I feel that grief most clearly when I notice how many people, myself included, learned to trade aliveness for acceptance without ever naming it as a trade. Certainty offered structure in moments when the nervous system needed something firm to hold, and in that sense it deserves compassion. What hurts is not that certainty was learned, but how rarely any of us were given a way back to experiencing our own authenticity.
Certainty manages experience.
Love allows experience.
I heard someone say recently that sometimes grief needs a witness, not a fix, and something in me recognized the truth of that immediately. Grief seems to settle not when it is explained or reframed, but when it is allowed to be seen without urgency or correction.
When grief is met this way, it doesn’t disappear, but it does change. The nervous system no longer has to defend against the feeling itself, which creates just enough space for coherence to return without being forced.
There are still moments when certainty feels easier, especially when grief is close and clear answers promise relief. What I’m discovering instead is that love doesn’t rush those moments away, but stays with them, steady and available, until something inside no longer feels alone. I’m learning to trust that kind of staying.
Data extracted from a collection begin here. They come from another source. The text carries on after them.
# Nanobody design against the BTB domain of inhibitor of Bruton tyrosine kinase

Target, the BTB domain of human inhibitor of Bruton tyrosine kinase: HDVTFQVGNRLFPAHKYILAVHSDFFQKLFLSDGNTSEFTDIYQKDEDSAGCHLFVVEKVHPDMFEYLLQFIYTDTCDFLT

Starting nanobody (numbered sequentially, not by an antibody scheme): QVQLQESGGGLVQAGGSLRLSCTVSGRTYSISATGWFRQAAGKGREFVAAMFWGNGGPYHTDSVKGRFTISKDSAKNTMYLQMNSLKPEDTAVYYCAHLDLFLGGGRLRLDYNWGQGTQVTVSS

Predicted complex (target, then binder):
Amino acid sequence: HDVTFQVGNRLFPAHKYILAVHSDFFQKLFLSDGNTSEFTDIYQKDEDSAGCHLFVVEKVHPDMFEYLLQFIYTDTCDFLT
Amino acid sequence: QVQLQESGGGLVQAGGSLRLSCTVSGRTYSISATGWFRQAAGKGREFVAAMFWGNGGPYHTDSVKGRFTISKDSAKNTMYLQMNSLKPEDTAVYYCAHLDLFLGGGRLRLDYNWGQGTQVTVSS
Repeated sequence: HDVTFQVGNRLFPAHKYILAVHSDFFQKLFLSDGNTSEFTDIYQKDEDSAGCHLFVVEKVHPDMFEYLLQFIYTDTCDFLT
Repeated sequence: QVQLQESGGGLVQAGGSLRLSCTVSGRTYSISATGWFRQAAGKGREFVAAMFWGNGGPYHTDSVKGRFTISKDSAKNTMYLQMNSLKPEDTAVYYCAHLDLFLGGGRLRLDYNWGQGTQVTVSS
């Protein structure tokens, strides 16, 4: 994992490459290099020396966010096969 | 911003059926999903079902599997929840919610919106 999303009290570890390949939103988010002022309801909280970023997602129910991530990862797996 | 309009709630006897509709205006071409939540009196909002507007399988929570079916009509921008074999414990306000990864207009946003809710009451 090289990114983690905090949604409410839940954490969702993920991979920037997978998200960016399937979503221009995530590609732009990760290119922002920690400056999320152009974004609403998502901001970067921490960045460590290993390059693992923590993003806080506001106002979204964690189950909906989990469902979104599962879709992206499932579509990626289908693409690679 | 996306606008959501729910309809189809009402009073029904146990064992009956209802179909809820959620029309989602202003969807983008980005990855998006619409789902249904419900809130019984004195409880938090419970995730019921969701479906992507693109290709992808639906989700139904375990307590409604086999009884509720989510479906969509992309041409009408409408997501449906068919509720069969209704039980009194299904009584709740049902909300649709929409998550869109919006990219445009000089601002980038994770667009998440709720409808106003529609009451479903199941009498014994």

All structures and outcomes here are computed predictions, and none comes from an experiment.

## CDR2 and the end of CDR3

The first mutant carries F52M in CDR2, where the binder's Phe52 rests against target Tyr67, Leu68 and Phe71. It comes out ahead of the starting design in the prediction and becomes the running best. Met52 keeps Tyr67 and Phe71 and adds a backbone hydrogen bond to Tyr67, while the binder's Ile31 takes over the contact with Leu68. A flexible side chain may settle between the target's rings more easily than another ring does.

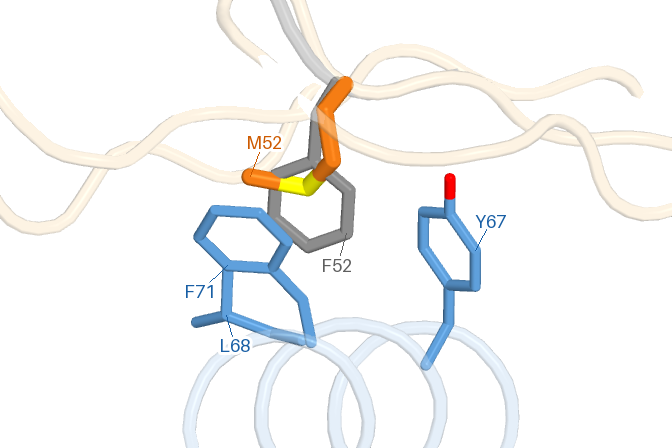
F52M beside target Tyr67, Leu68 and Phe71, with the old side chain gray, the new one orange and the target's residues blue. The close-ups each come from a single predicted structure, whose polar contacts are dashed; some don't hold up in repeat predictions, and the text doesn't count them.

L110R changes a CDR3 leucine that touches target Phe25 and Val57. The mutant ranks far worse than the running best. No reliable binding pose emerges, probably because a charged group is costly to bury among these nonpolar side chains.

Certainty demands that grief be fixed.
Love allows grief to be witnessed.
When I think back to the days and weeks after Bob’s death, what I remember most isn’t what was said, but how the spaces felt. I remember sensing, often before any words were spoken, whether a conversation was going to be tender or braced, open or careful. I’ve come to sense that the space we create matters far more than the certainty or explanations we bring into it. Something in us knows, almost immediately, whether we are being met with presence or pressure, and that knowing quietly shapes what becomes possible next.